**What the exercise asks**
Filter the listing below down to the lines with the word "acid" and copy those.
=-=-=
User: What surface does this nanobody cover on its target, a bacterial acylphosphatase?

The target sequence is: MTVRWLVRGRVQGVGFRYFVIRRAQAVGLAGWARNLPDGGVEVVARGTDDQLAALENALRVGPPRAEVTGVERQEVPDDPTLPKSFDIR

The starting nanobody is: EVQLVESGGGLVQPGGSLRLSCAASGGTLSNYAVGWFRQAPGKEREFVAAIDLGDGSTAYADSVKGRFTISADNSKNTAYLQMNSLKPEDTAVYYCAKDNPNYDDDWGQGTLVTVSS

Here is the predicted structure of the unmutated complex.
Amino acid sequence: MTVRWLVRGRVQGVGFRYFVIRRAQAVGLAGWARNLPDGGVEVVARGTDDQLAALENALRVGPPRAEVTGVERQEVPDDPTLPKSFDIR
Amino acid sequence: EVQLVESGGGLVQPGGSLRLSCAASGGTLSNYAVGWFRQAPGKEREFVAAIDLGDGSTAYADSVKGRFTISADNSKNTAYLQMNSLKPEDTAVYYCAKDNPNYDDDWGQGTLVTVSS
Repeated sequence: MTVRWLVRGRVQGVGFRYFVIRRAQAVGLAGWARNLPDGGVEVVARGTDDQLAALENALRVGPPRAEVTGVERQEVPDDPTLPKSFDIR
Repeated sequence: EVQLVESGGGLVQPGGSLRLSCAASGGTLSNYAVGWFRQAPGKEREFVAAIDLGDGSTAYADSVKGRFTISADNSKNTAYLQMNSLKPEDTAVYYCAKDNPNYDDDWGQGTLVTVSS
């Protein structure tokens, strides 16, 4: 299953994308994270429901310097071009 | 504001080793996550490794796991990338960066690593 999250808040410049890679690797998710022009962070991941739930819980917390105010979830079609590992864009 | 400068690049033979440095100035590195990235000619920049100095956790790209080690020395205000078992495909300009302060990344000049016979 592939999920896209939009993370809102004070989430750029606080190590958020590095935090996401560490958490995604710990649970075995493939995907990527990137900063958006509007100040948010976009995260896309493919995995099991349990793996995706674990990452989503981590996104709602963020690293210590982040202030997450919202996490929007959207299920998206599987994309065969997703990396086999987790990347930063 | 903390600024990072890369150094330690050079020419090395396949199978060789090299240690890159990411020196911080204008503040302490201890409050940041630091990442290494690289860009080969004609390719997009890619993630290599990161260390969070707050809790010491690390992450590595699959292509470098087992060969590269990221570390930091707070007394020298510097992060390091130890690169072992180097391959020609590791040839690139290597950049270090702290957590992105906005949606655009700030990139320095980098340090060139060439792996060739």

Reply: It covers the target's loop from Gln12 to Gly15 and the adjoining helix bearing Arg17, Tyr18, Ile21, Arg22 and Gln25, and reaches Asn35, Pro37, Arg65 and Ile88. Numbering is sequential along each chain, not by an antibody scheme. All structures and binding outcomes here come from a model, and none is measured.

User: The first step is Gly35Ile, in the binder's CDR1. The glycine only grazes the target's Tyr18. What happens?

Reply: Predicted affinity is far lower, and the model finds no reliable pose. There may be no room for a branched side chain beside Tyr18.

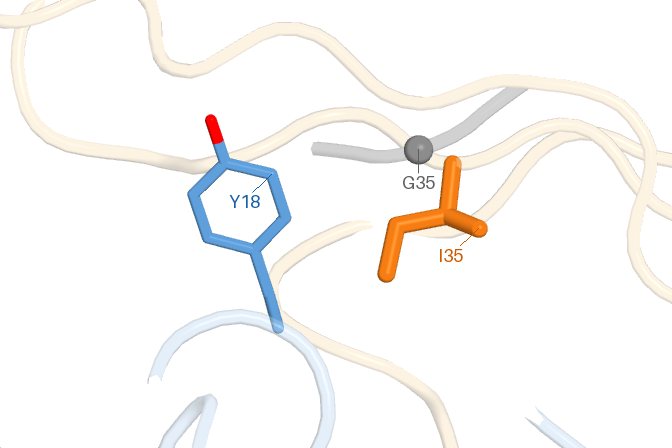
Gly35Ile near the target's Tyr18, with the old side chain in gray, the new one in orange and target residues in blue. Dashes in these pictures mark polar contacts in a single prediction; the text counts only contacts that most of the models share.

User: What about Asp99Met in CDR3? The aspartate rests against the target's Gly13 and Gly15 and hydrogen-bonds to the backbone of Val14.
=-=-=
**Reply**
Amino acid sequence: MTVRWLVRGRVQGVGFRYFVIRRAQAVGLAGWARNLPDGGVEVVARGTDDQLAALENALRVGPPRAEVTGVERQEVPDDPTLPKSFDIR
Amino acid sequence: EVQLVESGGGLVQPGGSLRLSCAASGGTLSNYAVGWFRQAPGKEREFVAAIDLGDGSTAYADSVKGRFTISADNSKNTAYLQMNSLKPEDTAVYYCAKDNPNYDDDWGQGTLVTVSS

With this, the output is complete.